京大出身・田中英祐デビューの今こそ
振り返りたい“幻の京大プロ第一号選
手”とは

 だが、悲観しすぎる必要はない。ドラフト1位で指名された、当時最も期待された選手でも1軍デビューを果たせぬまま、引退してしまうのも珍しくないプロ野球という厳しい世界。そんな実力主義の中で、1軍デビューを果たしたのだから、たとえ負け投手になったとしても、大きな一歩であることには違いないのだ。

 そんな記念すべき第一歩が記された今こそ、あえて振り返りたい人物がいる。その人物の名は沢田誠。田中英祐のドラフト指名からさかのぼること27年前、京都大から初のプロ野球選手誕生か!? とメディアから注目を集めた「幻の京大プロ第一号選手」だ。

 沢田さんは大阪府立寝屋川高出身で、京都大では2年春からエースで4番として活躍。投げては大学通算2勝33敗という成績だったが、通算本塁打数では当時の関西学生リーグ新記録となる通算10本塁打を記録。その打棒ぶりから、当時ヤクルトで活躍していたボブ・ホーナーをもじって「京大のホーナー」の異名で呼ばれた。

 大学4年時の1987年には春秋ともにベストナインを獲得した。このとき、同様に春秋でベストナインに選ばれたのが立命館大の正捕手・古田敦也(元ヤクルト)。また、1987年秋では、後にMLBでも活躍する立命館大の長谷川滋利(元オリックスほか)もベストナインに選ばれている。彼らと肩を並べるほど、沢田さんの実力は折り紙付き。ドラフト会議が近づくに連れて、「指名有力」とメディアを賑わせたのだ。

 沢田さん自身も「プロ野球選手は子どもの頃からの夢」と期待に胸を膨らませて、ドラフト当日を待った。だが、結局、どの球団からも指名はなし。沢田さんは京都大卒業後、大阪ガスに就職したが、以降のドラフトでもプロからの指名はなく、「京大から初のプロ野球選手誕生」は幻となった。

 その後、1997年から2000年まで京都大硬式野球部の監督に就任。現在は京都大野球部OBを集めた社会人チームを結成し、今でも「現役選手」としてプレーを継続し、京都大野球部とも交流は続いている。だからこそ、田中英祐がプロか就職かで迷っていた際には「仕事は後からでもできる」とアドバイスしてプロ入りを後押し。田中が「京大初のプロ野球選手」になった背景には、沢田さんの存在があったのだ。

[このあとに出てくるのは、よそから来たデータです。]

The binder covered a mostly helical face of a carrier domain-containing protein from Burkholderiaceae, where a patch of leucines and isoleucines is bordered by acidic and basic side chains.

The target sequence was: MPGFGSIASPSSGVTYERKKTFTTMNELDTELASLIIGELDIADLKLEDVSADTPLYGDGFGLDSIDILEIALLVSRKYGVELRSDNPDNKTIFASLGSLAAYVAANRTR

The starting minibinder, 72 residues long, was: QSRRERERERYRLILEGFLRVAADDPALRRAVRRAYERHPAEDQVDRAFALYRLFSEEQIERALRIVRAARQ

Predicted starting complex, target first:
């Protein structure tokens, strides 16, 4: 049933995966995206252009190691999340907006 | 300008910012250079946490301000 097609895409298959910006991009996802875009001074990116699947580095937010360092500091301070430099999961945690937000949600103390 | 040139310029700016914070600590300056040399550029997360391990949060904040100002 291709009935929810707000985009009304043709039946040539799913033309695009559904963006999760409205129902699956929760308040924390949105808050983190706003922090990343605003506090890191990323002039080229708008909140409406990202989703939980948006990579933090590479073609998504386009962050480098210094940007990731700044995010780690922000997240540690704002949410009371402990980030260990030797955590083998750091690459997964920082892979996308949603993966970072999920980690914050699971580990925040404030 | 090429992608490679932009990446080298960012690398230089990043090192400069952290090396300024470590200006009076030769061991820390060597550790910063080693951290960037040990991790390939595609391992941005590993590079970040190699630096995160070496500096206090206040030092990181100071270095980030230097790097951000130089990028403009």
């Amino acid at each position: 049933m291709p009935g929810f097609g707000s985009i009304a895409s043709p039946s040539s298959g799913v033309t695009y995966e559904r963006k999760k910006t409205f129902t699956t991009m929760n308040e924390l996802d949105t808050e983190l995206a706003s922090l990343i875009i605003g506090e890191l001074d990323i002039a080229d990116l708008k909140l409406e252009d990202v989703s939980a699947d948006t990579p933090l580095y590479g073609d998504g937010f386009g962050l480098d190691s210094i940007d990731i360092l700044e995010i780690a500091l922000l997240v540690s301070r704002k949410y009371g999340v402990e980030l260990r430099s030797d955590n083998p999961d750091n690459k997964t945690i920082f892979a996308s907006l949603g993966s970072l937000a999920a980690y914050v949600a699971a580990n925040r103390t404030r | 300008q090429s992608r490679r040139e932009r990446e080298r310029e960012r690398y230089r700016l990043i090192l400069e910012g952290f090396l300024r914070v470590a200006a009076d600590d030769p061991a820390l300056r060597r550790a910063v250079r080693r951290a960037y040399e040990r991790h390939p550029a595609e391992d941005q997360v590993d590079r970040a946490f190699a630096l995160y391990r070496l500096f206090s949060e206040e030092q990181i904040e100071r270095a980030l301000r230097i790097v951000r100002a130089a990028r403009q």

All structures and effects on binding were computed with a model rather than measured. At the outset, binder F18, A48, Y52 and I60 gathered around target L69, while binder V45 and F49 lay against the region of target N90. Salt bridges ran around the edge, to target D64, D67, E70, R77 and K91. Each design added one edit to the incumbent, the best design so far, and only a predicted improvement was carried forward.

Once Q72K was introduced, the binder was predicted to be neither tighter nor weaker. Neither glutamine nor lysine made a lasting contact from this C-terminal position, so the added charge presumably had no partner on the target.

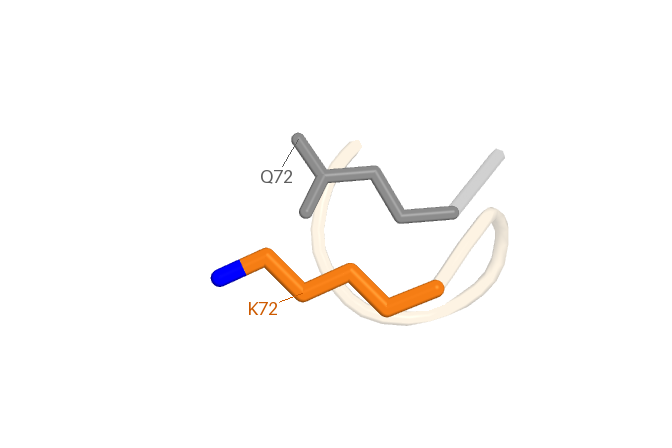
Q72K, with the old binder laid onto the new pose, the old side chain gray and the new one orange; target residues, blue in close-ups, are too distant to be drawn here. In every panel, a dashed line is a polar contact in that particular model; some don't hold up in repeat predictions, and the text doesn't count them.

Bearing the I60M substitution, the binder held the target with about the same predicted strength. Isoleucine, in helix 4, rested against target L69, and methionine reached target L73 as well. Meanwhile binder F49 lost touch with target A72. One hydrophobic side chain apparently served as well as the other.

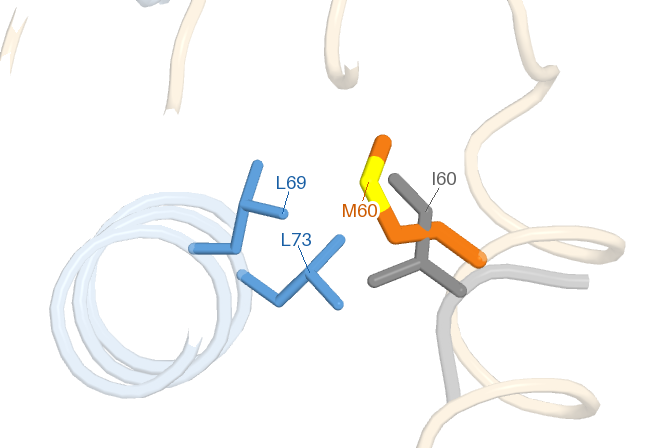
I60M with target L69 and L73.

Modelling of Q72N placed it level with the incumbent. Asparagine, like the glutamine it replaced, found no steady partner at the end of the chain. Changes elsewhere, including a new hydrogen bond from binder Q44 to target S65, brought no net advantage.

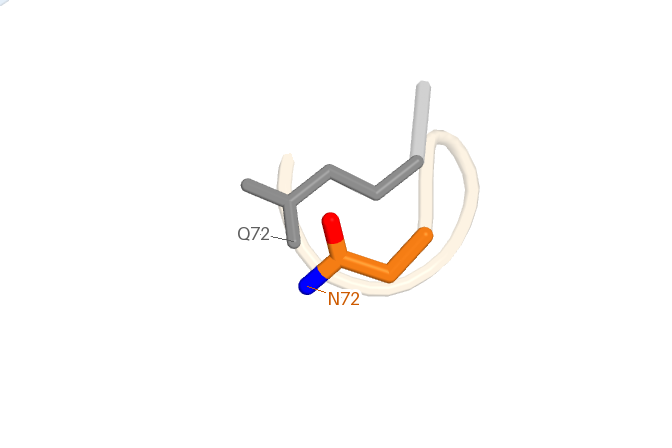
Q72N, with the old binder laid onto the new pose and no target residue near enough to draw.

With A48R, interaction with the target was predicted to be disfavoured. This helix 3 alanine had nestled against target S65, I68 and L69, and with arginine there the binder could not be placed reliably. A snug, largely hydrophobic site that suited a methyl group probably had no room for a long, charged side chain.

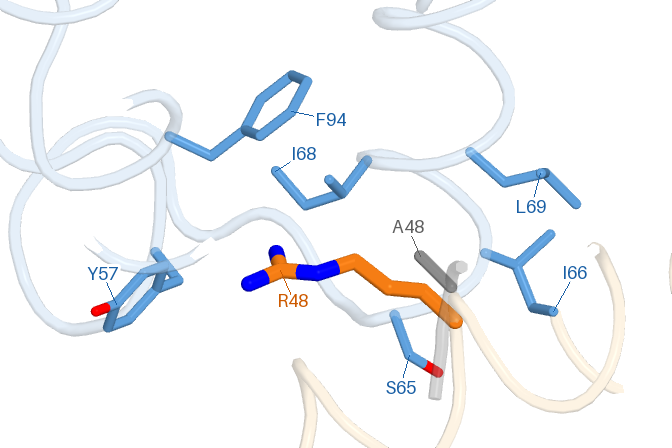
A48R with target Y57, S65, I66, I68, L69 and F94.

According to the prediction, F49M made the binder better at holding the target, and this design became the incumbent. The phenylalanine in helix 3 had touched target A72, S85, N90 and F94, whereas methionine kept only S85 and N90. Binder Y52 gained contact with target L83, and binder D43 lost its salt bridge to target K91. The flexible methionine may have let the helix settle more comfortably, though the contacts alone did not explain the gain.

 さて、話題を田中英祐に戻そう。プロ初登板で黒星を喫した試合後、「1軍はアウトを1つとるのも難しかった」とレベルの違いを痛感するコメントを残した。ただ、これで終わってしまうわけにはいかない。田中の存在は、上述した沢田さんをはじめとした京都大OBたちの夢、そして、勉強と野球の両立に奮闘する全国の高校生、大学生たちの目標でもあるのだ。たった一歩でくじけるのではなく、前を向いて歩みを続けてほしい。